Adriana Alexina, de 38 anos, foi condenada a 12 anos de prisão; vítima, Ana Vitória, de 19 anos, foi atraída para o local sob falsos pretextos
Foto: Reprodução

BRASIL – Um crime chocante, ocorrido em 2018, voltou à tona após a condenação da empresária Adriana Alexina Leal Borges André, de 38 anos, pelo assassinato de sua ex-funcionária Ana Vitória Pereira Alves, então com 19 anos. O caso, motivado por ciúmes, teve novos detalhes revelados por uma amiga da vítima, que descreveu a emboscada armada pela acusada.

Segundo Cleia Teodoro, amiga de Ana Vitória, a jovem foi convencida a comparecer ao restaurante da empresária sob o pretexto de que Adriana estava passando mal e precisava de ajuda. Naquele sábado, Ana havia dormido na casa de Cleia e, após receber a ligação, decidiu ir trabalhar para ganhar um dinheiro extra.

Cleia afirmou ao g1 que desconfiou da situação e chegou a pedir que Ana não fosse. “Eu cheguei a pedir a ela para não ir!
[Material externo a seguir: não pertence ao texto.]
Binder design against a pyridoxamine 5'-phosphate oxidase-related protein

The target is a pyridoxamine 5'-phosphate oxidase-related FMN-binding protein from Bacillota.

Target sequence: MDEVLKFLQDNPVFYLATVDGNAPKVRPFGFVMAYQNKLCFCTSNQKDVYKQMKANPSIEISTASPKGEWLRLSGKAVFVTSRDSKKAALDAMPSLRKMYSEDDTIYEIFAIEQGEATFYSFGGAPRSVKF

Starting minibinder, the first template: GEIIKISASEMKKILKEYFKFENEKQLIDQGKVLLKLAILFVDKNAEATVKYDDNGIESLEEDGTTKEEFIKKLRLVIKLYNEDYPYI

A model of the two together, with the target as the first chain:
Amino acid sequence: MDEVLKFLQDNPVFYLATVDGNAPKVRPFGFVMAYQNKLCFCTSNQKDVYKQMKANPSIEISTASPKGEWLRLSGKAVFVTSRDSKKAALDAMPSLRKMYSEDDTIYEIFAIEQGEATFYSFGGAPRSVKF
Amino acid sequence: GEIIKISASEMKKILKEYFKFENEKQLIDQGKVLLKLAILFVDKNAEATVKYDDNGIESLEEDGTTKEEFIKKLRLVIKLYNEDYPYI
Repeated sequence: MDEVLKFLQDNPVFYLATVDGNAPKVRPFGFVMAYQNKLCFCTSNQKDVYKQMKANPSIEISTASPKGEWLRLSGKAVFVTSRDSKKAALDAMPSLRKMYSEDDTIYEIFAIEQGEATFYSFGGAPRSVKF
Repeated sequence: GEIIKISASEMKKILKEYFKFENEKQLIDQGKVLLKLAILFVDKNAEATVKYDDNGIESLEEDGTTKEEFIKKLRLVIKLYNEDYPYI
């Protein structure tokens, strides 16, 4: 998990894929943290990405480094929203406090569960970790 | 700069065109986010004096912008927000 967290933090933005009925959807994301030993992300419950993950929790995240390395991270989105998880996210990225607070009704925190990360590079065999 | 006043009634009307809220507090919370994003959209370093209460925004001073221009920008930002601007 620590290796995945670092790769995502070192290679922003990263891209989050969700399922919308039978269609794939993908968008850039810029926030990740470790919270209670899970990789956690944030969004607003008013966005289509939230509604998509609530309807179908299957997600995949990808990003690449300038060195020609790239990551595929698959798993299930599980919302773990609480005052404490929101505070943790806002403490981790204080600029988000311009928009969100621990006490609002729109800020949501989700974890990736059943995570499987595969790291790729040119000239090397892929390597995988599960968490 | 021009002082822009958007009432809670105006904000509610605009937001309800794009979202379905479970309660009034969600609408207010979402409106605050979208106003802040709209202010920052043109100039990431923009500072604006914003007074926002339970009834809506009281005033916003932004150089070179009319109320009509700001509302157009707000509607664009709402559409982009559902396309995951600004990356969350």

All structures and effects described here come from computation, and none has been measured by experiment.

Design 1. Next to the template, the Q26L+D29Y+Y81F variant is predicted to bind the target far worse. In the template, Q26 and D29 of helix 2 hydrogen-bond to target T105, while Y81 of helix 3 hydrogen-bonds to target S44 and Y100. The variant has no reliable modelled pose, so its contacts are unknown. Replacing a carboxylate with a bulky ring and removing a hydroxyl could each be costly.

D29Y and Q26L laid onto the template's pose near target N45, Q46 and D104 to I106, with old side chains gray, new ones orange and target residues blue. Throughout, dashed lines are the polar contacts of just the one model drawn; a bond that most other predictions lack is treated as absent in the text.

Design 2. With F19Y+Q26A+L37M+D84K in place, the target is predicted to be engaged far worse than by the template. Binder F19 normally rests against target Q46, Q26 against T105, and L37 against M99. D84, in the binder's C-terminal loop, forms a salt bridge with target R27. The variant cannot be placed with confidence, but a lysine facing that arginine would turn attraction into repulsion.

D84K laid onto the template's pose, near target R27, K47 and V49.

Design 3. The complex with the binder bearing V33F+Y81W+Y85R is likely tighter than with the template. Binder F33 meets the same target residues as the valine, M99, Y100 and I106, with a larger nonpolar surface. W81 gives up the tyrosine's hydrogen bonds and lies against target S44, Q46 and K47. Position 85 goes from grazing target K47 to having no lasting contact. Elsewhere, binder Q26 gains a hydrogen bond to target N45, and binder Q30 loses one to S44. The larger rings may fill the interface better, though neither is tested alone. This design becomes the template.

Mas ela quis ir”, lamentou. A empresária buscou a vítima em casa e as duas seguiram juntas de carro.

Já no trajeto, Ana Vitória enviou uma mensagem à amiga expressando medo: “Se acontecer algo comigo, foi a Adriana”. Cleia tentou alertá-la para voltar, mas horas depois a jovem foi morta com um tiro na cabeça dentro do estabelecimento.
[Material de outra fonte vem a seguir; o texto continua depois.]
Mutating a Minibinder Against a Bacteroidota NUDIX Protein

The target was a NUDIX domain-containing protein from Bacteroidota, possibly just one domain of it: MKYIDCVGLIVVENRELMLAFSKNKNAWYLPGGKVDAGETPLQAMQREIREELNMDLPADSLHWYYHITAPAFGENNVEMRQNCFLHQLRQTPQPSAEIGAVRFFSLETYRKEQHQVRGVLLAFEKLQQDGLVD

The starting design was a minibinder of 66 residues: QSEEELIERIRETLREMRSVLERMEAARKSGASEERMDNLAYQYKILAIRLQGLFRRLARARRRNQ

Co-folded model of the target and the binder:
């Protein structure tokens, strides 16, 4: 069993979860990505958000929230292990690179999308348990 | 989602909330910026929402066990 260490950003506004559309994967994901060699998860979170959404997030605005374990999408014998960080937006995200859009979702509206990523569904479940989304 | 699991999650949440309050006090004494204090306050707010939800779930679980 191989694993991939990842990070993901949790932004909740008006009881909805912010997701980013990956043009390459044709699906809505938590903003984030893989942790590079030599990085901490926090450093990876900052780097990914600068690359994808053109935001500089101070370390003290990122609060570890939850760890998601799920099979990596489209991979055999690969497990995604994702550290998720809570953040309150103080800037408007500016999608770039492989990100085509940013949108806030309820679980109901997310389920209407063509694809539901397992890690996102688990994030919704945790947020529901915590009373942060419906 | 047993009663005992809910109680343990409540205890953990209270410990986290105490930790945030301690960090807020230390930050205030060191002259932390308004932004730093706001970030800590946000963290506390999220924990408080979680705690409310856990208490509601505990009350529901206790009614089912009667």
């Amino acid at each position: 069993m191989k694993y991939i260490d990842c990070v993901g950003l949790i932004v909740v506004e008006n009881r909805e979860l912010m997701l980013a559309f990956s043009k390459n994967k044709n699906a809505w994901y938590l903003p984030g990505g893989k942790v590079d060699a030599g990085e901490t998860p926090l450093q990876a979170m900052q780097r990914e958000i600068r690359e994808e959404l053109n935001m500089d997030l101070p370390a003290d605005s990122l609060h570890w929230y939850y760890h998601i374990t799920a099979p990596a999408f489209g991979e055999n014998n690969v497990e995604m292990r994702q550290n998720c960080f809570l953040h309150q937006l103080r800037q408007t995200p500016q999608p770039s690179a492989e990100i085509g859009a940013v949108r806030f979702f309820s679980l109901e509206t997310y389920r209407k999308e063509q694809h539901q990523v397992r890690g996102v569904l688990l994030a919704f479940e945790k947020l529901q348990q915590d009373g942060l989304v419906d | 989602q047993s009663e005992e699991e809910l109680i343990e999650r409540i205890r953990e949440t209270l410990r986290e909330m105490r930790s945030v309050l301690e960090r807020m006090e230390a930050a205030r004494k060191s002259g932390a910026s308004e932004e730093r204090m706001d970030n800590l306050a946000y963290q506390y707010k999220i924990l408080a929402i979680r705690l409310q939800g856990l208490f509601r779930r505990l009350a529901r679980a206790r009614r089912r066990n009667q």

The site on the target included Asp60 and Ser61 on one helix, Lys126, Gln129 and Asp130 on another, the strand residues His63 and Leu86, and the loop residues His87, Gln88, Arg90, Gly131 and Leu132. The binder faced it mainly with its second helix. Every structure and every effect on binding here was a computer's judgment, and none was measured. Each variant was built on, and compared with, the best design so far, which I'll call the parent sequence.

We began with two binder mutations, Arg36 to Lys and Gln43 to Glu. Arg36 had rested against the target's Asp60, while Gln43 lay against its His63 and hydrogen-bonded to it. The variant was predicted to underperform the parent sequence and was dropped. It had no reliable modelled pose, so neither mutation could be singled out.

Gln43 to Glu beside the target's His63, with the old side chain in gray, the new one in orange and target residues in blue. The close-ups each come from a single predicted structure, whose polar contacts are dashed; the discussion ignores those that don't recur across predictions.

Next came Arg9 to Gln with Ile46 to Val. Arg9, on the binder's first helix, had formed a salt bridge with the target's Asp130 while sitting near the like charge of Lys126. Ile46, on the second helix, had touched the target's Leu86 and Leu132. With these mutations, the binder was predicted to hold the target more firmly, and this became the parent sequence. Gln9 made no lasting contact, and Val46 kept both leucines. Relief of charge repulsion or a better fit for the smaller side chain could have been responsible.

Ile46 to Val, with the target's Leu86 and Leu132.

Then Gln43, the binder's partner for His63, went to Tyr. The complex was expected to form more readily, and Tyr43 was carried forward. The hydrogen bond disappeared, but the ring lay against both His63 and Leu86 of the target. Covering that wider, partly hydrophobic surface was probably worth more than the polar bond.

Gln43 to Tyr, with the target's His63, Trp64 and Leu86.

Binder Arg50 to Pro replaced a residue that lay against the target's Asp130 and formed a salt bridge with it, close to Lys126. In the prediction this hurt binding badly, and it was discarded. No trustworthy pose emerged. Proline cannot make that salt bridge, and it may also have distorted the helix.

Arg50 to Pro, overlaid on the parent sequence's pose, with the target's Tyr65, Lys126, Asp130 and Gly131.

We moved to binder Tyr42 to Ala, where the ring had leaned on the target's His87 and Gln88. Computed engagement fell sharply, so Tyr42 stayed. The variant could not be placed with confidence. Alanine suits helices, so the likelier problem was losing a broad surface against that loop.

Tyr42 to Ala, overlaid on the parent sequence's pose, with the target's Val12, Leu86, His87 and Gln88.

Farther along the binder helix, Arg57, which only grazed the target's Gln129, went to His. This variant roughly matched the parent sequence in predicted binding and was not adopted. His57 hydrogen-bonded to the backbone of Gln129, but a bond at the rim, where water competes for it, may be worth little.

De acordo com a polícia, ao chegarem ao local, Adriana confrontou Ana Vitória, perguntando se ela havia tido um caso com seu marido. A jovem teria confirmado e, em seguida, começado a ofender a empresária, dizendo que era mais nova e que já havia dormido com o marido dela na cama do casal.
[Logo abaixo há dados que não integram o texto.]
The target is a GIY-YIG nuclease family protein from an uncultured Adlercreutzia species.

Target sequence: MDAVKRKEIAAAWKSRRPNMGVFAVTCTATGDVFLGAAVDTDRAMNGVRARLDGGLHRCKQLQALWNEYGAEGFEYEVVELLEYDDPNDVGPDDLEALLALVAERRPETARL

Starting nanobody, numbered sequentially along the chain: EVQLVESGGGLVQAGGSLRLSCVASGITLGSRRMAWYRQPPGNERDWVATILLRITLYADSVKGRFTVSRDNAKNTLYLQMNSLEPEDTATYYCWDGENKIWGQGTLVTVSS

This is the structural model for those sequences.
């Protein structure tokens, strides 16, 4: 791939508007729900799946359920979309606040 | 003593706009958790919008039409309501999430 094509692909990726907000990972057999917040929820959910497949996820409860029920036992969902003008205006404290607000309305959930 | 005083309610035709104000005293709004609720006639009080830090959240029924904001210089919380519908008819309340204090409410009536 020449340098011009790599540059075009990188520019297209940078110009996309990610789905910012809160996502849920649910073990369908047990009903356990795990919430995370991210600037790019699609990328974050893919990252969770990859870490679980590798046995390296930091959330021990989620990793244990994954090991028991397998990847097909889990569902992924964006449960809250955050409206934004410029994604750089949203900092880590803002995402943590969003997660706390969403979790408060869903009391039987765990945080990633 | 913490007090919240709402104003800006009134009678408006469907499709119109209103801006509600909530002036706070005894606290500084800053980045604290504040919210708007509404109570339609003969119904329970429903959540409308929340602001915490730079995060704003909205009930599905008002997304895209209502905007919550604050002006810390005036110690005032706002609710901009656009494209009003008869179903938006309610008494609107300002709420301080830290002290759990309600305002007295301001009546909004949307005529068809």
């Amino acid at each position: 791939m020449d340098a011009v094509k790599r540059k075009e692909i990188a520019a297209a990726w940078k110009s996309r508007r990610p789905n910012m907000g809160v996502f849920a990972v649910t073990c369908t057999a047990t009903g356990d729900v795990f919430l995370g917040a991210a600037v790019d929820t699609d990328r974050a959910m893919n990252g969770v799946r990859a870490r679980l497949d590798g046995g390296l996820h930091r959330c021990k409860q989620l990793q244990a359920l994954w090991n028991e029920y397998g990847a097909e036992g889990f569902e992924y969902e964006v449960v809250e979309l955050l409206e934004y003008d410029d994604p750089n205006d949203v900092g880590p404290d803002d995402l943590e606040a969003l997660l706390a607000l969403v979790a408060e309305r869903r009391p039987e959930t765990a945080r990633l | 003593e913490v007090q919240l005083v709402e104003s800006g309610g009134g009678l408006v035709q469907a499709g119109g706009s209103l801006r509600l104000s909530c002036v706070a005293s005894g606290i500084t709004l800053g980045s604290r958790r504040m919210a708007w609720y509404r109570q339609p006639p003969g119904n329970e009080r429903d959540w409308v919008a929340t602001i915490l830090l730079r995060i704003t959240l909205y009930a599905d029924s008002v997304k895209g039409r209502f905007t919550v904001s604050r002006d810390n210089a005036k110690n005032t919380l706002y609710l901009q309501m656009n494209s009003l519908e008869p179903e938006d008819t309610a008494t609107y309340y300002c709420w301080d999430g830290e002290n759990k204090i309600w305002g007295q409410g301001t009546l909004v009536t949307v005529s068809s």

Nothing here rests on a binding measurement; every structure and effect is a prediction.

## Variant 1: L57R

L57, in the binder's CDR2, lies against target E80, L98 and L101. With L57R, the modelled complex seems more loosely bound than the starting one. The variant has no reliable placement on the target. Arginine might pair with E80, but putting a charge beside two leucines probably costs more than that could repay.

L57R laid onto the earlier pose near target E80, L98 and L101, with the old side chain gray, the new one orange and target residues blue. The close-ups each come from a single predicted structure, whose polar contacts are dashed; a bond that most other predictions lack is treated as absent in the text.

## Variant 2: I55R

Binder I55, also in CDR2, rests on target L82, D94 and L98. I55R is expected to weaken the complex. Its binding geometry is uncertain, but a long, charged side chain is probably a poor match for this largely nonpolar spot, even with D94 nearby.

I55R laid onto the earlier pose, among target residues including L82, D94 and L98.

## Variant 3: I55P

Em meio à discussão, Adriana pegou uma arma e atirou na cabeça de Ana Vitória, que morreu no local. O marido da acusada, que estava nos fundos do restaurante, ouviu o disparo e fugiu com medo de também ser atingido.

Após o crime, Adriana correu para casa, pediu que a babá cuidasse do filho do casal, de 2 anos, e desapareceu. Dois dias depois, apresentou-se espontaneamente à polícia, foi indiciada por homicídio e liberada.

O caso só foi resolvido anos depois, quando ela foi condenada a 12 anos de prisão em regime fechado. A família de Ana Vitória criticou a pena, considerando-a branda diante da brutalidade do crime.

O assassinato ocorreu em março de 2018, mas Adriana só foi presa em 2025, sete anos depois do crime. A defesa da empresária não se manifestou até o fechamento desta reportagem.

O caso chocou Catalão e reacendeu discussões sobre violência contra mulheres e justiça. Ana Vitória, que tinha apenas 19 anos, deixou familiares e amigos em luto por uma morte que poderia ter sido evitada.